→ **THE PROBLEM**: Write out every line below that includes the word "MESDRTLSALGNDYNPDILRAADEPHSAQEFSEMLDIPIATCYRRIEELTSAGLLELHDRVLSDEHRRTNVYRREVDEILIRFDGQECNIQITERPEVKNKLDDVWRQIARD".

(Items from a dataset)

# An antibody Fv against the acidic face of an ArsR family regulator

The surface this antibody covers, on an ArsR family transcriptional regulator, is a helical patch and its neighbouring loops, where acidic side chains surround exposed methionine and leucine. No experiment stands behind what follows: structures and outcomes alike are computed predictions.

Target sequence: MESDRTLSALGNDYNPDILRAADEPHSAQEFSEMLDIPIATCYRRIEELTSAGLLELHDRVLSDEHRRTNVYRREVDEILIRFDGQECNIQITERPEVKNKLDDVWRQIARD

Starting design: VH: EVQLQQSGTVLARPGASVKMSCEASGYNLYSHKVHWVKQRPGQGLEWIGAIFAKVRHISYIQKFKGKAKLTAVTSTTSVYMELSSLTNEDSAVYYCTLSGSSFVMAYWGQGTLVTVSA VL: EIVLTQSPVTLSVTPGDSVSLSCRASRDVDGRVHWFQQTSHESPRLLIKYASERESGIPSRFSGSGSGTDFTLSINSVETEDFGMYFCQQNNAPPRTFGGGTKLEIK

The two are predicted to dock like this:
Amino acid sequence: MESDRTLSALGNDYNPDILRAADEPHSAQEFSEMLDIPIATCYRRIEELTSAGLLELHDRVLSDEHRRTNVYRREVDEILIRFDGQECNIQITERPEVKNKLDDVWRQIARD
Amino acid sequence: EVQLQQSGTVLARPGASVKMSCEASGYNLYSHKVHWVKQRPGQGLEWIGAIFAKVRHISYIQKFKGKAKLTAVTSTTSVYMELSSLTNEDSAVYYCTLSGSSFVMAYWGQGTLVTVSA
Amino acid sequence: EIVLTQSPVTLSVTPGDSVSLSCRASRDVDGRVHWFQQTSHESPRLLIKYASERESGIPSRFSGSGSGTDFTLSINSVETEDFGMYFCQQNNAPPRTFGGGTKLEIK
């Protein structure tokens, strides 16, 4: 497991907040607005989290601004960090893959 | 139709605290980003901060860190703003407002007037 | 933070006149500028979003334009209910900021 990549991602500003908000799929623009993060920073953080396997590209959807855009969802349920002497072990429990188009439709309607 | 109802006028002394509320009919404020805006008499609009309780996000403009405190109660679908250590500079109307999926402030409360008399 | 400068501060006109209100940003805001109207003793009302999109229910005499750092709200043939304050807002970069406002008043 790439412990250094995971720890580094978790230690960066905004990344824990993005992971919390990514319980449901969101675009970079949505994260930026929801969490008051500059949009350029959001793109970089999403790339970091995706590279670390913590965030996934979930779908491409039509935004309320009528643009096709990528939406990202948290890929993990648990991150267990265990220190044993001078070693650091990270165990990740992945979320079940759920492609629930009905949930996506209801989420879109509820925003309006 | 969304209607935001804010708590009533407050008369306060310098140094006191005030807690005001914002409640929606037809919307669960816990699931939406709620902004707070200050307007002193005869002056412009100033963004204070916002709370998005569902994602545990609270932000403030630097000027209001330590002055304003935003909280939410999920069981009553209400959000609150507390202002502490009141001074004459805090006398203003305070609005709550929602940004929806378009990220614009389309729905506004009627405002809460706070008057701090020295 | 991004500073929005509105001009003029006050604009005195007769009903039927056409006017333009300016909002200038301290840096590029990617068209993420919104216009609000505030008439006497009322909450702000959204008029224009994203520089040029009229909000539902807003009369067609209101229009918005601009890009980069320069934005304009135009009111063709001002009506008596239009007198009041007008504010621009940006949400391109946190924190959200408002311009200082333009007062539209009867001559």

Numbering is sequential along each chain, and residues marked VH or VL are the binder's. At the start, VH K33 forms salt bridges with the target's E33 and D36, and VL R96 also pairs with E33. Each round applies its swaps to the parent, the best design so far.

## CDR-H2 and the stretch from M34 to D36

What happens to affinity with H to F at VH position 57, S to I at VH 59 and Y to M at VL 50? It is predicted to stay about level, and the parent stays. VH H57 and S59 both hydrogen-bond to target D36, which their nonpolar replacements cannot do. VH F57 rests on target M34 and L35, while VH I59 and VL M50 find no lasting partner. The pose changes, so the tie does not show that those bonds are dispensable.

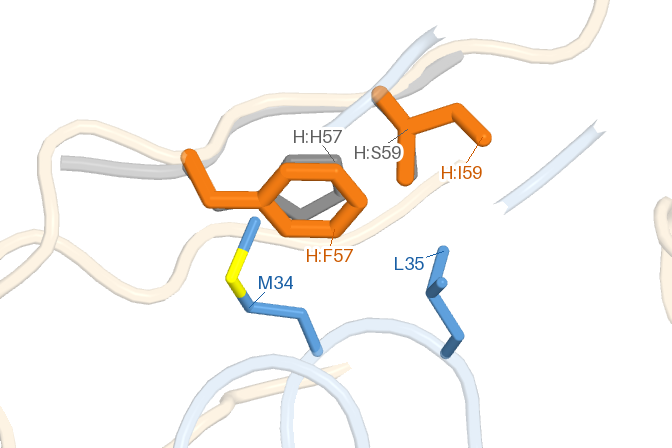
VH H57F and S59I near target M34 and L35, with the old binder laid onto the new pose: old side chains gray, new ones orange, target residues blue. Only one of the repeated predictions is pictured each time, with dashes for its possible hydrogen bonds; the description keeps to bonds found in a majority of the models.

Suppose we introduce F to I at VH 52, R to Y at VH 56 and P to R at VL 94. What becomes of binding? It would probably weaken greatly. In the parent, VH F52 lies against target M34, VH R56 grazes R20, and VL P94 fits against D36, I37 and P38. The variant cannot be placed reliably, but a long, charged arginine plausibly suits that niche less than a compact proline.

→ **EXERCISE RESULT**:
Target sequence: MESDRTLSALGNDYNPDILRAADEPHSAQEFSEMLDIPIATCYRRIEELTSAGLLELHDRVLSDEHRRTNVYRREVDEILIRFDGQECNIQITERPEVKNKLDDVWRQIARD
Amino acid sequence: MESDRTLSALGNDYNPDILRAADEPHSAQEFSEMLDIPIATCYRRIEELTSAGLLELHDRVLSDEHRRTNVYRREVDEILIRFDGQECNIQITERPEVKNKLDDVWRQIARD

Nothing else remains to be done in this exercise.